I hope today is a very big day for provincial and rural New Zealand. ‘Groundswell’ is what they are calling it.
The protest is up and down the streets of this fine country by tractor and ute.
Basically, it's designed to send a message to Wellington that the rural dweller has had enough, and you can't simply ride rough shod over a significant proportion of the country without some blow back.
The Ute Tax has been the final straw, but it's been over three years coming. The Labour Party, sadly, is not a rural party and it shows.
Damien O'Connor aside, they are made up of people from unions, libraries, and tertiary study. The fact the Prime Minister talked so eloquently of the new electric ute exposed all you needed to see about a person who literally doesn’t have a clue.
A tax on a group of people who have no alternative for transport, I.E there are no EVs to do what they do for a living, is an astonishing insult. And Jacinda Ardern trying to explain how they looked for a carve out means nothing, given they didn’t get one.
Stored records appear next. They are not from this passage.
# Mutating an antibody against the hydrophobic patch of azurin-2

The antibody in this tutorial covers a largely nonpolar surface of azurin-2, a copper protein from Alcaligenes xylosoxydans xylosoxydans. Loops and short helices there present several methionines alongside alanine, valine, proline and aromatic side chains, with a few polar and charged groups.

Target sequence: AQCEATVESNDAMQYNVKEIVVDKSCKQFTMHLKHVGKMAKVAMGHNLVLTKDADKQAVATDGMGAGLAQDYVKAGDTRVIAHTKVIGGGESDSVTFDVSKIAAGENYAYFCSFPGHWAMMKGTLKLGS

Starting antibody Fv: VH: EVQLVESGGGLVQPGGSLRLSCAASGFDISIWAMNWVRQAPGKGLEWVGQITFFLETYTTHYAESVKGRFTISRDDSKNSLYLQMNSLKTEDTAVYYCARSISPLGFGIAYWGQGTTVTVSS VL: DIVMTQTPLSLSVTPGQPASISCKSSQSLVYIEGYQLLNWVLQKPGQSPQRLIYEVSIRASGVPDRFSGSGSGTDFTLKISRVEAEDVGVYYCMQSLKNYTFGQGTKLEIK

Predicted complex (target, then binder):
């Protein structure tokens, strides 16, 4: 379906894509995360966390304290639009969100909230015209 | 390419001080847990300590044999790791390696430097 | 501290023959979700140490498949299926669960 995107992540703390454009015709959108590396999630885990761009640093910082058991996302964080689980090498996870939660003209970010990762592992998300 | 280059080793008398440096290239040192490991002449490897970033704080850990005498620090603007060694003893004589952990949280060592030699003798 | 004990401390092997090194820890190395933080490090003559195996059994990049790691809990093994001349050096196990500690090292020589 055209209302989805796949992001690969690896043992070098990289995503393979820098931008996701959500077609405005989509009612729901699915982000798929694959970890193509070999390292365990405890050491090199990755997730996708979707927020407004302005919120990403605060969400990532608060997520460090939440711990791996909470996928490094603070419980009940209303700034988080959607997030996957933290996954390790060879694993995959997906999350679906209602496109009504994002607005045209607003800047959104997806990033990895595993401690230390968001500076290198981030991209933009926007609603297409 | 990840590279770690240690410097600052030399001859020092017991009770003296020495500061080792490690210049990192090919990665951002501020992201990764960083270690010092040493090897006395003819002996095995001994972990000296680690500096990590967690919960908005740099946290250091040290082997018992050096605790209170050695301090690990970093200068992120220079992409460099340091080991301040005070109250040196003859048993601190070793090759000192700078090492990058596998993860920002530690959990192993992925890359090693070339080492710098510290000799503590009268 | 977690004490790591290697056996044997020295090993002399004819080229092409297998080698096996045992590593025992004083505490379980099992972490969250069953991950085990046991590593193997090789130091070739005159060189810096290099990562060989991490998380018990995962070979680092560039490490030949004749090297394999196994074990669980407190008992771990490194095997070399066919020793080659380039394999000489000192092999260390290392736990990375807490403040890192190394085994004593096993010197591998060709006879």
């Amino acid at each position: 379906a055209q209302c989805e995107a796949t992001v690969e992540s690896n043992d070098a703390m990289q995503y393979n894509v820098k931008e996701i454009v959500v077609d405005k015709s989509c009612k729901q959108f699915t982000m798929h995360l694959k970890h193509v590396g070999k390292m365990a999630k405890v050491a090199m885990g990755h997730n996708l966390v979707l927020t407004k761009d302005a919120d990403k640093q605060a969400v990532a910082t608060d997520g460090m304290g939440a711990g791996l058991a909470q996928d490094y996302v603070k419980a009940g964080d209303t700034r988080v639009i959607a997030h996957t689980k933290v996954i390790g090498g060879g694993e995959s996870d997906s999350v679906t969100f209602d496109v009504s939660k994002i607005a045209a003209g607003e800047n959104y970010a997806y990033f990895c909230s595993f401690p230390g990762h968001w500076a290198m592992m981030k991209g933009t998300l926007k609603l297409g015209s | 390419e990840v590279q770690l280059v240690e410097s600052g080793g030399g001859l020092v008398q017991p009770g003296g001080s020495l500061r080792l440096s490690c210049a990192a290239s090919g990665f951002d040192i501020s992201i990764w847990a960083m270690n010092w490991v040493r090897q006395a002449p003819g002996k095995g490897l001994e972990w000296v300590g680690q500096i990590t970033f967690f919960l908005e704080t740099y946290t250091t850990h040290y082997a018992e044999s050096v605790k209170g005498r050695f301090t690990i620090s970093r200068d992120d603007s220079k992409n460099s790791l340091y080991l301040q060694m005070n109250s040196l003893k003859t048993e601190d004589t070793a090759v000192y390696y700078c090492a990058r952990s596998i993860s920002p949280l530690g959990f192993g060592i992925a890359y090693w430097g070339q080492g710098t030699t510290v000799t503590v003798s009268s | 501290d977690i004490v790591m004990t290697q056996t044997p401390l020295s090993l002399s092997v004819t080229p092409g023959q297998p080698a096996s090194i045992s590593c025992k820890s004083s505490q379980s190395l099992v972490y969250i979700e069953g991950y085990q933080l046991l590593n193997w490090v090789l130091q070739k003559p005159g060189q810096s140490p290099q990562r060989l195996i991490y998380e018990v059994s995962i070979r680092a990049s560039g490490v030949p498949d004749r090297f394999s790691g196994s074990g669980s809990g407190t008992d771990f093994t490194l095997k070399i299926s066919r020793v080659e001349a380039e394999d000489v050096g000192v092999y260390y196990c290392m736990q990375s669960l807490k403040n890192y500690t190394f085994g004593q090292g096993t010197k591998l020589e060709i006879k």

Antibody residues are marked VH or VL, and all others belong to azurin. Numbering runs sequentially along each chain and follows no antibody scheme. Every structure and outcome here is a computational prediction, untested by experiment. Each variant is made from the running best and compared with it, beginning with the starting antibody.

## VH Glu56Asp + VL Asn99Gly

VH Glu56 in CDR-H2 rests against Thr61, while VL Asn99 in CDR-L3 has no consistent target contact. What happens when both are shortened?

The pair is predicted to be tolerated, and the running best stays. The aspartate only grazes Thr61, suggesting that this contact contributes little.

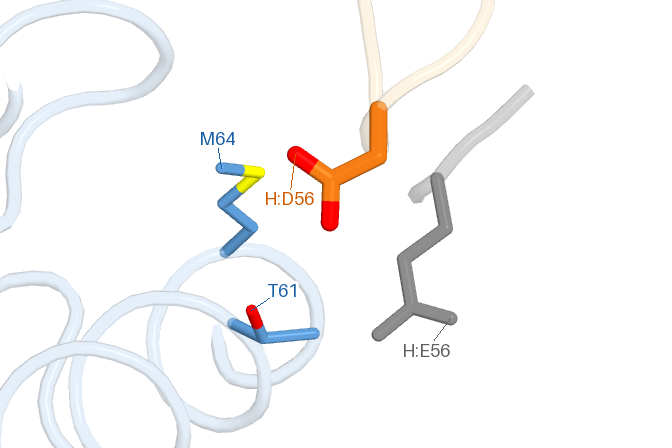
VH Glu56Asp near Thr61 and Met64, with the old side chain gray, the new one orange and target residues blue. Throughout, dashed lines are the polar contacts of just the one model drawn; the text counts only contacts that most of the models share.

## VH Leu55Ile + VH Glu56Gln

They then got further insulted by people like Michael Wood and Julie Anne Genter, who said utes were to be found mainly in cities anyway and are really just ego extensions for blokes.
But overall, it's been a mess around freshwater, fencing, land use, nitrate, He Puapua, Significant Natural Areas, pugging, slopes, paperwork and irrigation.
It's been an avalanche of Wellington telling farming, basically, they're not liked, and they need to do things differently. Consultation has been minimal and things like He Puapua have had no consultation at all. Not now, and certainly not during the election.
The one fault rural New Zealand has made, given their anger, is too many voted for Labour last September. Southland, of all places, went red.
A lot of people have to own up to that. If you voted for Labour and yet hate them, you've got no one to blame but yourself; you have got what you voted for.
And to the Government's credit, some of that weird stuff around pugging, slopes, and rain at different times of the year has been stalled, because even they recognised what a shambles it was.
But overall, rural New Zealand has every right to be aggrieved, especially given the value they bring to all our lives, given what they grow and sell for this country.
Numbers count, I hope the turnout is massive. And, although I am not holding my breath, I hope the government see it, take it on board, and tidy their act up. Rural New Zealand deserves a hell of a lot better.
Mike Hosking is a New Zealand television and radio broadcaster. He currently hosts The Mike Hosking Breakfast show on NewstalkZB on weekday mornings.
3 comments:
Hopefully the farmers (and nurses) have set an example to all NZders. Namely, that large protests get headline news attention, even from our woke MSM.
When it comes to He Puapua and the racist agenda it embodies then having feet on the street is no better way to tell a government they need to back off and pull their head in.
Maybe this protest thing will catch on amongst the vast majority instead of the loud, extreme minority.
"Numbers count, I hope the turnout is massive."
I was hoping the same Mike. I was blown away by the turnout ...much than I could have dreamt of. Well done to the organisers, the farming and tradie communities and just as importantly all those ordinary folk who turned to support those in the rallies.
I saw a comment online last night lamenting the rallies because he was sure the farmers could "transition holistically". I would love to know what that means.
To "transition holistically" is just political BS that demonstrates that the people making the rules have never come home from work with dirt under their fingernails. They have a theoretical "world view" that is a very long distance from the reality that is driving our economy. Socialist ideology does not pay for health, education, roads, and all of the other things like welfare payments to those who are not in genuine need and $2m to the Mongrel Mob.